__Exercise__: Both the line with "N23S beside the" and the line with "Q: What about L16E, on the same helix?" in the records below must appear in the output, along with every line between them, exactly and with nothing added.

Entries taken from a collection
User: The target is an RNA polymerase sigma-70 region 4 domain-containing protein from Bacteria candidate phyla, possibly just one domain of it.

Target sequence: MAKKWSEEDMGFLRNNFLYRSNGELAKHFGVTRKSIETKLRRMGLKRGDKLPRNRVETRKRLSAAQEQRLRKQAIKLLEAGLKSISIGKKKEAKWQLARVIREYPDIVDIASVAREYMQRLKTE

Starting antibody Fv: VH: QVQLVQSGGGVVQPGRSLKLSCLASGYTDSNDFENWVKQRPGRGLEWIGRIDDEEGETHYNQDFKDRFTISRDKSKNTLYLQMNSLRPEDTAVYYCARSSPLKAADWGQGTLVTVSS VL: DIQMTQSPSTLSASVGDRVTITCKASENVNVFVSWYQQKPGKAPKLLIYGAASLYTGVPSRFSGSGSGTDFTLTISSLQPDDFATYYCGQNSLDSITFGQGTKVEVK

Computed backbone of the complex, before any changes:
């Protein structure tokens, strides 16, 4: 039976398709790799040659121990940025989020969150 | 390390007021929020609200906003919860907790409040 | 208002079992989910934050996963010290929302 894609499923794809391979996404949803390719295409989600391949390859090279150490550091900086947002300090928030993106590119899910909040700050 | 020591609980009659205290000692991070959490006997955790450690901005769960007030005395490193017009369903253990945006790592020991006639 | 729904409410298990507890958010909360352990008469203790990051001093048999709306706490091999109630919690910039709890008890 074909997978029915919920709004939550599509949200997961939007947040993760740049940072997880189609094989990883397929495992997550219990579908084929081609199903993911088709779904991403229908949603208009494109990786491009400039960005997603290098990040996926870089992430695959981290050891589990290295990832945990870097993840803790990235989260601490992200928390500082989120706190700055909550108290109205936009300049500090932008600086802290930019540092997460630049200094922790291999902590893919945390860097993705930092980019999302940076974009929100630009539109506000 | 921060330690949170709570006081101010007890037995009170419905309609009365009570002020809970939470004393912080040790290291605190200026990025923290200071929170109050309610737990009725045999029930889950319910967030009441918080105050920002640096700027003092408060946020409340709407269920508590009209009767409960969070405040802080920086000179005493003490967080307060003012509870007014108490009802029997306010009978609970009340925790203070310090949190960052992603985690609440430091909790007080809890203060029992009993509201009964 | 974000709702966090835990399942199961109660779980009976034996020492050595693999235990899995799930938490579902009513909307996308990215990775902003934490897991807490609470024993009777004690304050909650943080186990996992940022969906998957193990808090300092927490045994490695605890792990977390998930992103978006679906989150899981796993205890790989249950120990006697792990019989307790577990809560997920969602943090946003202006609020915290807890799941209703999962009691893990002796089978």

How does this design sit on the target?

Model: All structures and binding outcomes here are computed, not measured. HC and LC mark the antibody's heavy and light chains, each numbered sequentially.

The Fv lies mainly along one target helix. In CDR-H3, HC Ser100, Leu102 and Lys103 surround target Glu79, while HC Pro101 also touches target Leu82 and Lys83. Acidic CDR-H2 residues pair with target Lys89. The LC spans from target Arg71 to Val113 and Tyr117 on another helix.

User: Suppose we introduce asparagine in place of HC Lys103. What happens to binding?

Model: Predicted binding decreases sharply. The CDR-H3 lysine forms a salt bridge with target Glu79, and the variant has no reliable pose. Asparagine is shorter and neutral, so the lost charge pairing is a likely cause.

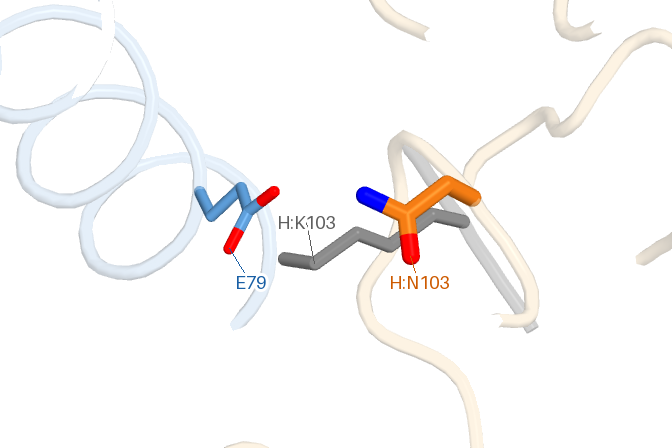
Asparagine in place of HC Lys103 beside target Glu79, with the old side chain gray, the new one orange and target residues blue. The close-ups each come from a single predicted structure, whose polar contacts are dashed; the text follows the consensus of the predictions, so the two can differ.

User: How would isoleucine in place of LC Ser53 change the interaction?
--
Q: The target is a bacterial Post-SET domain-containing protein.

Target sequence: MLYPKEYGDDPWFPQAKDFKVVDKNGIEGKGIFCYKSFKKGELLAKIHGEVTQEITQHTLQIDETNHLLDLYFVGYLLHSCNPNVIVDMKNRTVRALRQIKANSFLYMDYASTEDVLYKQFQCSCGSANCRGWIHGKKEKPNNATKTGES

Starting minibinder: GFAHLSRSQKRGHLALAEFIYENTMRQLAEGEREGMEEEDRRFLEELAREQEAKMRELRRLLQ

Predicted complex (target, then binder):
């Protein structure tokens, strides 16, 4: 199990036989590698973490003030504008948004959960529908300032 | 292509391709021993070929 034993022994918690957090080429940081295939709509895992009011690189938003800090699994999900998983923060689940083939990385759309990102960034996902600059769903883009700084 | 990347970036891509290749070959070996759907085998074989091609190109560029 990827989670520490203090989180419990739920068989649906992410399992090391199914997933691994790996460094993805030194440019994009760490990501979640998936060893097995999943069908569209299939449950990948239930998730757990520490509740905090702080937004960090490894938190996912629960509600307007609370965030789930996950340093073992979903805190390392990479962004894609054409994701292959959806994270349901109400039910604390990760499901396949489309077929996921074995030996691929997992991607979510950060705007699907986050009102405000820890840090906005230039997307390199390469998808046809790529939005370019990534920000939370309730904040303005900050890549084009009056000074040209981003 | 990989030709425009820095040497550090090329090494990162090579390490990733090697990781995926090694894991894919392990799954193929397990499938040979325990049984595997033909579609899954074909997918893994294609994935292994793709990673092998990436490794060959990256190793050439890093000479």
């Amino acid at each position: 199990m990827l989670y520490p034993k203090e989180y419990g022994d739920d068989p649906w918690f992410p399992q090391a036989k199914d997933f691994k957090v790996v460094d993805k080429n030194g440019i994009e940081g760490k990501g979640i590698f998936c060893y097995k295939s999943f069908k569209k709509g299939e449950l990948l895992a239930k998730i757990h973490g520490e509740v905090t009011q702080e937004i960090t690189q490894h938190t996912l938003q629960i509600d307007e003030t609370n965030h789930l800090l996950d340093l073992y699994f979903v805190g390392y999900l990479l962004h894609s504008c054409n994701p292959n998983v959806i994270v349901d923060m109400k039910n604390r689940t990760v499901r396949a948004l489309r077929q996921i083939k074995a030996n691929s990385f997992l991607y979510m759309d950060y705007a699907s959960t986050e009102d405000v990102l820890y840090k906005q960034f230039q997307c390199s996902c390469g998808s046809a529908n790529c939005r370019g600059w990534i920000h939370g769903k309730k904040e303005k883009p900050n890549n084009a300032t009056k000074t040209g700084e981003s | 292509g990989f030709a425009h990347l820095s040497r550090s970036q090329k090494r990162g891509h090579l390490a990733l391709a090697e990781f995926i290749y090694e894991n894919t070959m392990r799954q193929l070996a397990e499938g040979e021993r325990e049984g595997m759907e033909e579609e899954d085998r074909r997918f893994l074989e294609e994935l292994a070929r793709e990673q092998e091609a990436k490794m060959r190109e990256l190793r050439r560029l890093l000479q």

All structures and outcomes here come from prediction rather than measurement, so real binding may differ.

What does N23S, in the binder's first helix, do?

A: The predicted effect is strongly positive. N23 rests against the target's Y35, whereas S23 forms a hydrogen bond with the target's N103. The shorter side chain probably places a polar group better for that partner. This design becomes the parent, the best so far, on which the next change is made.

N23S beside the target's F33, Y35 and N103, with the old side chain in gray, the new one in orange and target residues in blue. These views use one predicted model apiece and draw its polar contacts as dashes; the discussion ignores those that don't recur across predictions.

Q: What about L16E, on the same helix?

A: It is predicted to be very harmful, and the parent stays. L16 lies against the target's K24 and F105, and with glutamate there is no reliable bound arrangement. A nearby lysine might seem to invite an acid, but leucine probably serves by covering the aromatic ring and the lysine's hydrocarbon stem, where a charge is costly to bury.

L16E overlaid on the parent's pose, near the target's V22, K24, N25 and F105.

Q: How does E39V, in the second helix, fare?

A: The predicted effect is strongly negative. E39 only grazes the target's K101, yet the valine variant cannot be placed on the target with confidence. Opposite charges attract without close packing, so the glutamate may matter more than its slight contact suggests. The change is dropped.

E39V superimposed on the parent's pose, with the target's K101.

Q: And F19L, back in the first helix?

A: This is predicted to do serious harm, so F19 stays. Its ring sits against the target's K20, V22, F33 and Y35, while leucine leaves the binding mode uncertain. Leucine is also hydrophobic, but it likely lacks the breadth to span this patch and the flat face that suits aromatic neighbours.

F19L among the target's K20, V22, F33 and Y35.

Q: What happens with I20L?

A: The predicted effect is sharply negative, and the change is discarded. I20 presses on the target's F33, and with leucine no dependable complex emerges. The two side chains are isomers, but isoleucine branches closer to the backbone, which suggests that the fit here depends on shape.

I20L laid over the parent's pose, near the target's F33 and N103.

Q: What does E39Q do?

__Solution for this task__:
N23S beside the target's F33, Y35 and N103, with the old side chain in gray, the new one in orange and target residues in blue. These views use one predicted model apiece and draw its polar contacts as dashes; the discussion ignores those that don't recur across predictions.

Q: What about L16E, on the same helix?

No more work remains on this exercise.